*** WORKING DATA Section Begins ***

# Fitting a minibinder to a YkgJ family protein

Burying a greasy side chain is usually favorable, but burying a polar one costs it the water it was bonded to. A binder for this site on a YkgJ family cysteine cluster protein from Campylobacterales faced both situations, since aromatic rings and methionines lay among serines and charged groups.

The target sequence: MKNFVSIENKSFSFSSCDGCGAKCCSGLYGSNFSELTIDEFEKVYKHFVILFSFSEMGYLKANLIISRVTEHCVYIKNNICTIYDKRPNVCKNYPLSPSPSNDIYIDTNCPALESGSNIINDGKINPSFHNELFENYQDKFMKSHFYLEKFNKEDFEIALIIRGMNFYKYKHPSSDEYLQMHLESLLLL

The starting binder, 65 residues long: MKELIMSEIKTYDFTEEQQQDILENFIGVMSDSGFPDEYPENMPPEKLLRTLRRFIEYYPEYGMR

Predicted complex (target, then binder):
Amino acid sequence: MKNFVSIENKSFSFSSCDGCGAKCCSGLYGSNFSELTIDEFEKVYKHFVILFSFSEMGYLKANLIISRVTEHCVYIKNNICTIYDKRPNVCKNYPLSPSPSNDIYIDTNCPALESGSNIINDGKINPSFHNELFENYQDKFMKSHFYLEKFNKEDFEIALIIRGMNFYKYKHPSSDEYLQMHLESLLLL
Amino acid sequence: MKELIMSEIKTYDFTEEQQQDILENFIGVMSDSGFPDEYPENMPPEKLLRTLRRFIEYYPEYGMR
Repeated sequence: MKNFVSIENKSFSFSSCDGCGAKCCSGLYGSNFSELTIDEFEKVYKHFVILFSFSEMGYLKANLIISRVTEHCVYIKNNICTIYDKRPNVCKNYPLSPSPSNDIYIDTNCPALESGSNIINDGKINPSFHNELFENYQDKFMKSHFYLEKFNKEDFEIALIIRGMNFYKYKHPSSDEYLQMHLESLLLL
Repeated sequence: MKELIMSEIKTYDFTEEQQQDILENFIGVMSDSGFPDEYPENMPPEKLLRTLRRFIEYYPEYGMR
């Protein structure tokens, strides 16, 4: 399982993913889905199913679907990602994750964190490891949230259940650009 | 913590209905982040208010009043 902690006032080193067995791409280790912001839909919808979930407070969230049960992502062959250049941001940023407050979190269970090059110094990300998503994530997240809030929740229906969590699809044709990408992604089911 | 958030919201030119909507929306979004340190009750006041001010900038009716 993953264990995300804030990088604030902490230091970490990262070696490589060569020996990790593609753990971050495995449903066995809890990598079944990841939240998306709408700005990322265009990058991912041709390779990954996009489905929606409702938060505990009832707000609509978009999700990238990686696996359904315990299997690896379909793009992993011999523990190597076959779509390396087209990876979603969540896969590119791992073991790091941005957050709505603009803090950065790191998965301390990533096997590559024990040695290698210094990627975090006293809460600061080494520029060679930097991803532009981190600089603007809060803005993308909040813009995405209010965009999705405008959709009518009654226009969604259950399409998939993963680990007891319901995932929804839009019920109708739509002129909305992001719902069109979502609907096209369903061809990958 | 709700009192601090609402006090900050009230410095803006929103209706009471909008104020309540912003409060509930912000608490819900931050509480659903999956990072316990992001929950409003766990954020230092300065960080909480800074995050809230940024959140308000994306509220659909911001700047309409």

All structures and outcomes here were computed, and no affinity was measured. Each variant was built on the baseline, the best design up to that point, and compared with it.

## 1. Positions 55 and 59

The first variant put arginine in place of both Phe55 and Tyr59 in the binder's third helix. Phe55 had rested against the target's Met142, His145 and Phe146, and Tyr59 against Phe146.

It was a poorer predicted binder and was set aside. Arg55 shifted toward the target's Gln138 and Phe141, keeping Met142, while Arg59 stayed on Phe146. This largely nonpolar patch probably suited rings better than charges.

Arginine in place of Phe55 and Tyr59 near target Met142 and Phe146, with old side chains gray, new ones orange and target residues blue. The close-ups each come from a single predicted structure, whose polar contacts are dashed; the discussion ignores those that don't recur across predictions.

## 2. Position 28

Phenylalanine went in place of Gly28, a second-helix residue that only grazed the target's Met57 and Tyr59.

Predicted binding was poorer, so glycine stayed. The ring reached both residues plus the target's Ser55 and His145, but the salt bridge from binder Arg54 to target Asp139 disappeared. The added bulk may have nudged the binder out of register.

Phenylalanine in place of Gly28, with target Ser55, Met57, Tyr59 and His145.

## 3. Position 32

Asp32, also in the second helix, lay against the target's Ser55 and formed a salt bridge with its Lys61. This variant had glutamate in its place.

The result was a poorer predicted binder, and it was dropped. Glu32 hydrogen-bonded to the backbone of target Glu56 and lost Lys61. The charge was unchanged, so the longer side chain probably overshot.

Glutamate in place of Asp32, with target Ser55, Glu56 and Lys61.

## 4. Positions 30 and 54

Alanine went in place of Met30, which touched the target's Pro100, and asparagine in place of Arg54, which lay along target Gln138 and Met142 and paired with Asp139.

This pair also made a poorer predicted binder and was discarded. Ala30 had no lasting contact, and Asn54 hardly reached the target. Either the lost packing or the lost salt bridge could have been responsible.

*** WORKING DATA Section Ends ***

| ACTIVITY |
Restate word for word the lines in the material above from the one with "## 1. Positions 55 and 59" to the one with "## 2. Position 28"; both of those lines count, and nothing else does.

| EXERCISE ANSWER |
## 1. Positions 55 and 59

The first variant put arginine in place of both Phe55 and Tyr59 in the binder's third helix. Phe55 had rested against the target's Met142, His145 and Phe146, and Tyr59 against Phe146.

It was a poorer predicted binder and was set aside. Arg55 shifted toward the target's Gln138 and Phe141, keeping Met142, while Arg59 stayed on Phe146. This largely nonpolar patch probably suited rings better than charges.

Arginine in place of Phe55 and Tyr59 near target Met142 and Phe146, with old side chains gray, new ones orange and target residues blue. The close-ups each come from a single predicted structure, whose polar contacts are dashed; the discussion ignores those that don't recur across predictions.

## 2. Position 28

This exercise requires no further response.